→ **Assigned task**
Scan the records for "mutant" and copy each line that contains it.

────────

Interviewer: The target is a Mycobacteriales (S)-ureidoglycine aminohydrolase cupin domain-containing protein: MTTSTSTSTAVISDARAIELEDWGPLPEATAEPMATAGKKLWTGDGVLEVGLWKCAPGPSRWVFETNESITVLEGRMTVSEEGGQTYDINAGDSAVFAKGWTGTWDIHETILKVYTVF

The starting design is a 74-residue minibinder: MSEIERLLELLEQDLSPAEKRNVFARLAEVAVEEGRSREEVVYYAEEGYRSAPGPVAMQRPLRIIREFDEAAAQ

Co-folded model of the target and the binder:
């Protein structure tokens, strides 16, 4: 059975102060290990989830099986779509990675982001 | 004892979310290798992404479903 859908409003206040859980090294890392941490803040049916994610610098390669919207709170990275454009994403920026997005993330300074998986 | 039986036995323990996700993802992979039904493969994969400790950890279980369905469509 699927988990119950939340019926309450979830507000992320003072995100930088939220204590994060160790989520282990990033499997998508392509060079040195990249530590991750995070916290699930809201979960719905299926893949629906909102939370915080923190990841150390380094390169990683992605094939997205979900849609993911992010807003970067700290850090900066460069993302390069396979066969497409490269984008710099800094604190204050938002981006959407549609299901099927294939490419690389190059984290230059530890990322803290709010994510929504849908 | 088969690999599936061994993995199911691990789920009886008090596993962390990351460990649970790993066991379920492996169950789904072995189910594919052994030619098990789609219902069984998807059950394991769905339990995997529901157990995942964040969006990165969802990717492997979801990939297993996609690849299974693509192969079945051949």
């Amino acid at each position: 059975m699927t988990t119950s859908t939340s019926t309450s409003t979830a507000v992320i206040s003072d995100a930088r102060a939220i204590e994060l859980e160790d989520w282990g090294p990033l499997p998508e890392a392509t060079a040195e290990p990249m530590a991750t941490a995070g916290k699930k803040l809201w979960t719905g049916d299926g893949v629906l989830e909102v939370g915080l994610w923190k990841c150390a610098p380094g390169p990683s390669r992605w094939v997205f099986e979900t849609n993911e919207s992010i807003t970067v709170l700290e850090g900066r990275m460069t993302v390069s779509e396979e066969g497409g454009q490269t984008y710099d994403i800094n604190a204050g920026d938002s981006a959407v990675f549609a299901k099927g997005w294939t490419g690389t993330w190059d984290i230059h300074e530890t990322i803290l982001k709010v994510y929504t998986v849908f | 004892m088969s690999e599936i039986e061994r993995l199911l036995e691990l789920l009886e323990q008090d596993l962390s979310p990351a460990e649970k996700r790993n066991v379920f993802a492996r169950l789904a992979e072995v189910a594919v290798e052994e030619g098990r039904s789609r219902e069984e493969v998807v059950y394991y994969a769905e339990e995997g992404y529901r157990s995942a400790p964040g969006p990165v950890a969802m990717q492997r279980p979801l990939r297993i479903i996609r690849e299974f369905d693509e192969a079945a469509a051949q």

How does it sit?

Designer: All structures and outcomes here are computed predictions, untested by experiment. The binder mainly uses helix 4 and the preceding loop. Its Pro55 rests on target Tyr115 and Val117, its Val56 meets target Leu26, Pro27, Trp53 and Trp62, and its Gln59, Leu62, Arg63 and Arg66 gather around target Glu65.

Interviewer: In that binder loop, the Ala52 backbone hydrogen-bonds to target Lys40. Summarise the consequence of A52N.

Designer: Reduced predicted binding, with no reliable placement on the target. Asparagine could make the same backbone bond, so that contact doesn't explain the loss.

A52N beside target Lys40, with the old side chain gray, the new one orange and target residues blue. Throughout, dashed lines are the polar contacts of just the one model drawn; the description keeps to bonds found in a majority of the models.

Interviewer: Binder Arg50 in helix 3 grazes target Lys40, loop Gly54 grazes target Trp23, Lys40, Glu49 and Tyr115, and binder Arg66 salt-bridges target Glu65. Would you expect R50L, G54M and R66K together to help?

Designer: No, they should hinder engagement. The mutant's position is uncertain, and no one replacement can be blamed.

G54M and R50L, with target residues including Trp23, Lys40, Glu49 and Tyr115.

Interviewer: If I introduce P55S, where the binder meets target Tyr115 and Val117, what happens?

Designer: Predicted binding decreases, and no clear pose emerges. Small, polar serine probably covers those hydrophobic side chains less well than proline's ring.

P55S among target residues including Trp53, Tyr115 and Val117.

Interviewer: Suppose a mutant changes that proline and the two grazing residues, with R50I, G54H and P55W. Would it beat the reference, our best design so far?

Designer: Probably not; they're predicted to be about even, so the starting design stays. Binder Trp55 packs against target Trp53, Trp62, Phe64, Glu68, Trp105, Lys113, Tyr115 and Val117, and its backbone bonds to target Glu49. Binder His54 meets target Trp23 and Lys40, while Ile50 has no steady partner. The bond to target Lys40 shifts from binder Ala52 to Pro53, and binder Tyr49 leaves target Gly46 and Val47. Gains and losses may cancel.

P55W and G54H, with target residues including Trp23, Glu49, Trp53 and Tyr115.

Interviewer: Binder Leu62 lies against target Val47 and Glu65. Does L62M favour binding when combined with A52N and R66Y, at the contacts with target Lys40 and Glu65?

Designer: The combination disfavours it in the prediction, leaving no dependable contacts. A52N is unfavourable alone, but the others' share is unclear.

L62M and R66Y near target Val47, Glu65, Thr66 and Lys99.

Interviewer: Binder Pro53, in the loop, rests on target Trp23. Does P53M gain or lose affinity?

────────

→ **Answer section**
Designer: No, they should hinder engagement. The mutant's position is uncertain, and no one replacement can be blamed.
Interviewer: Suppose a mutant changes that proline and the two grazing residues, with R50I, G54H and P55W. Would it beat the reference, our best design so far?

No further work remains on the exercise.